Introducing the concept of supply and demand to the student of economics in an introductory macroeconomic course is brilliant if the intent is to deceive. This well-known and intuitive law is readily accepted by the student as useful in the attempt to understand how economies work. With an easy-to-understand concept the subjugation is complete. This misrepresentation has the effect of imprinting the student with a direction not unlike a hatchling that identifies the first creature it sees as its mother. Perhaps this is what Paul Samuelson meant when he said, “I don't care who writes a nation's laws -- or crafts its advanced treaties -- if I can write its economics textbooks.”

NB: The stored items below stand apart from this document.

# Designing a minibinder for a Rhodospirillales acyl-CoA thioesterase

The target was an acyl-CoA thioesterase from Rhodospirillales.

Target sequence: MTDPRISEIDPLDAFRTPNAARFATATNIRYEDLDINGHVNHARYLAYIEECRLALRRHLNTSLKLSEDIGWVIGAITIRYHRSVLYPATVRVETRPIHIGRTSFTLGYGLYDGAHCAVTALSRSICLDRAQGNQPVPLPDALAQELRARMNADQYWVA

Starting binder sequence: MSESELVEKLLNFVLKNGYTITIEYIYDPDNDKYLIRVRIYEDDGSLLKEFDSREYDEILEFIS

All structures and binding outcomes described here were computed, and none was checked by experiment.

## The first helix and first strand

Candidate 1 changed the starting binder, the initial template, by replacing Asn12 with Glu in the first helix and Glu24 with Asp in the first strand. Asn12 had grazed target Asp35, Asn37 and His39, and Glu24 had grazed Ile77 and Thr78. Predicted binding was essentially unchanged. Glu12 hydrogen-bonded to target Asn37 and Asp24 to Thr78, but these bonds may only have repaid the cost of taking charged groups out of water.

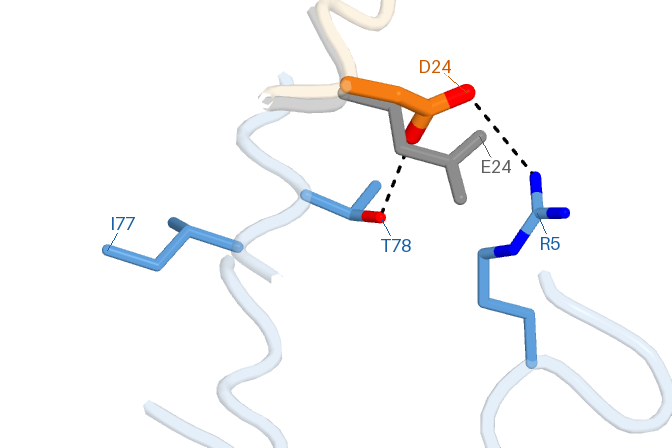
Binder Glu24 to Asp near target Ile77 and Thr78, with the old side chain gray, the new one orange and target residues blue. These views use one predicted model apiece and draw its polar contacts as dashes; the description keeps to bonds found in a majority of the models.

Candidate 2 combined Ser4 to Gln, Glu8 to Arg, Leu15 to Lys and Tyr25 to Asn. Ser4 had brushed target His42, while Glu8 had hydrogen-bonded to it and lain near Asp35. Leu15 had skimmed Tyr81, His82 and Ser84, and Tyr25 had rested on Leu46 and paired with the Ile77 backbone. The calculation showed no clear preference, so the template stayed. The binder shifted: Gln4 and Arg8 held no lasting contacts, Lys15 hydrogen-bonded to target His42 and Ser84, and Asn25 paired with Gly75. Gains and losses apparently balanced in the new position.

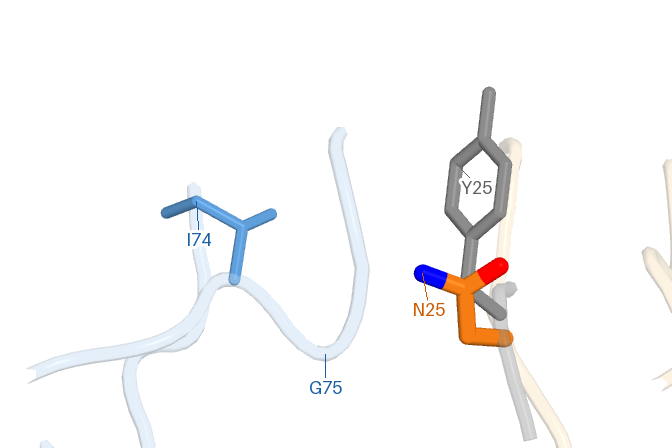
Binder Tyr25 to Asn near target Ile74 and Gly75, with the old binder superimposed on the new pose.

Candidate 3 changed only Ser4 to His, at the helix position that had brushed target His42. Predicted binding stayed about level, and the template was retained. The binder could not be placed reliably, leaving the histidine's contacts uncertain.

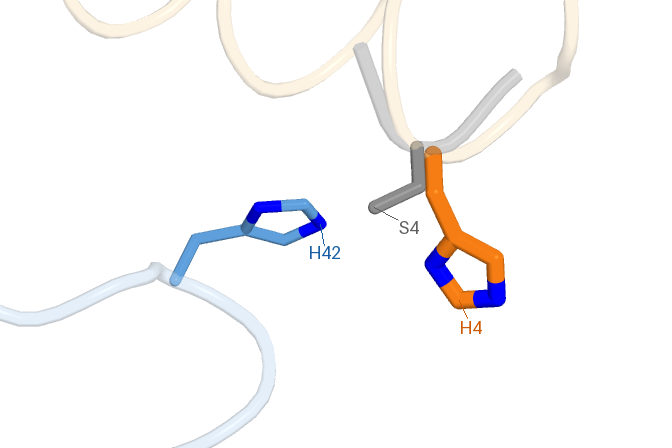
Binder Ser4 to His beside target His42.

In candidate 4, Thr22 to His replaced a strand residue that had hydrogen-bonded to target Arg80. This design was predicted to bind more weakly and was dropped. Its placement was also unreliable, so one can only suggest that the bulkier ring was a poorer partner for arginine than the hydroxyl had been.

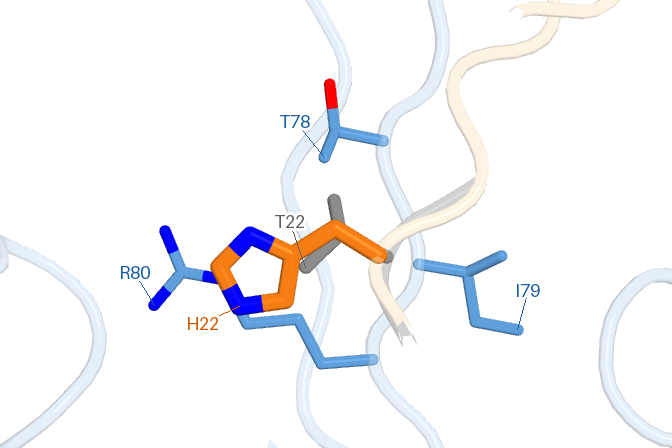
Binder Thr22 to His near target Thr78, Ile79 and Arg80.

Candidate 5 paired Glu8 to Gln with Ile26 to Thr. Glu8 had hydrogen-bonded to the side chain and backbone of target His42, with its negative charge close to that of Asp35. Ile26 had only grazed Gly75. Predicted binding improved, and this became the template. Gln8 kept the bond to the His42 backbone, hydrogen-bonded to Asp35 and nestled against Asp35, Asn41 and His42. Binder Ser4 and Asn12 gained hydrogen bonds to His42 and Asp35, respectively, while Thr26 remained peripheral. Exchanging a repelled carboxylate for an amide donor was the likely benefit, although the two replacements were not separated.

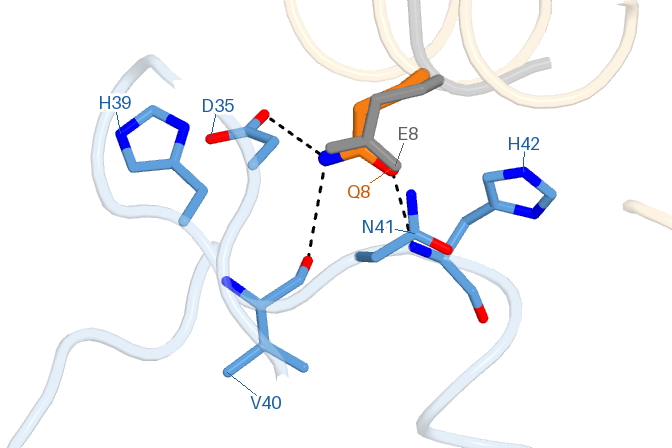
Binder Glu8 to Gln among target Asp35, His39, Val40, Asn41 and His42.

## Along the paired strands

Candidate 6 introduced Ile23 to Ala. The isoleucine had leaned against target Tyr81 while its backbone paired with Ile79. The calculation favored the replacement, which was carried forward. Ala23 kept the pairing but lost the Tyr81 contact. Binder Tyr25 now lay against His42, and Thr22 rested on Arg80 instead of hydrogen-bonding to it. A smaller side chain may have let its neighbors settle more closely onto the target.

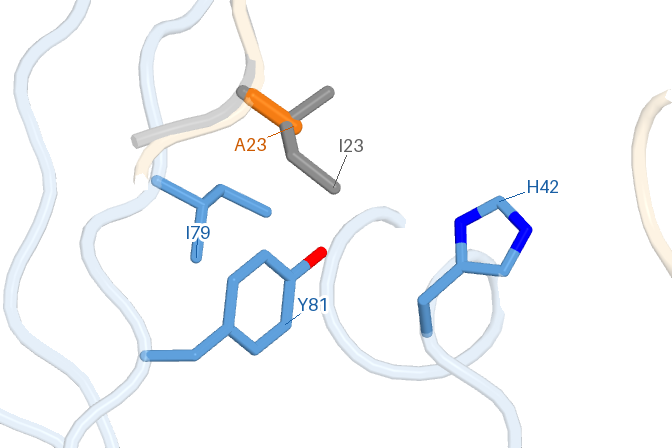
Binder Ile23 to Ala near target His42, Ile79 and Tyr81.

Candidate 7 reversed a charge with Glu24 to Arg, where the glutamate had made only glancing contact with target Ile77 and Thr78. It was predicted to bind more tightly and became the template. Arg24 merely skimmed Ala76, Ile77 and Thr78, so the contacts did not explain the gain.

Interlacing the principles of finance with those of economics sends the student off into a blind alley where the true nature of an economy is not to be found. Economies cannot be managed at the level of business. They cannot be managed in terms of markets. Economies must be administered by managing aggregate demand. Good economic policy is the result of adjustments to aggregate demand for goods and services in relation to aggregate output. Factors that go into a buying decision and the outcome of those decisions is beyond the scope of the economic profession.


A Social Science

Teaching economics from the business college with business instructors, as is the case at many universities, sends the wrong message. Imagining economics to be a function of business is destructive. Unlike business, economies operate on principles far removed from products and competition. Economies do not have a profit motive. At the national level, an economy do not compete. Properly administered, an economy works to ensure full employment and a healthy business environment.

The student must recognize that influencing economic policy is not possible from within the business community. Economic policy takes place outside of market activities. If the intent is to work for a privately held firm with the expectation of high wages, any passion for public policy will remain unfulfilled.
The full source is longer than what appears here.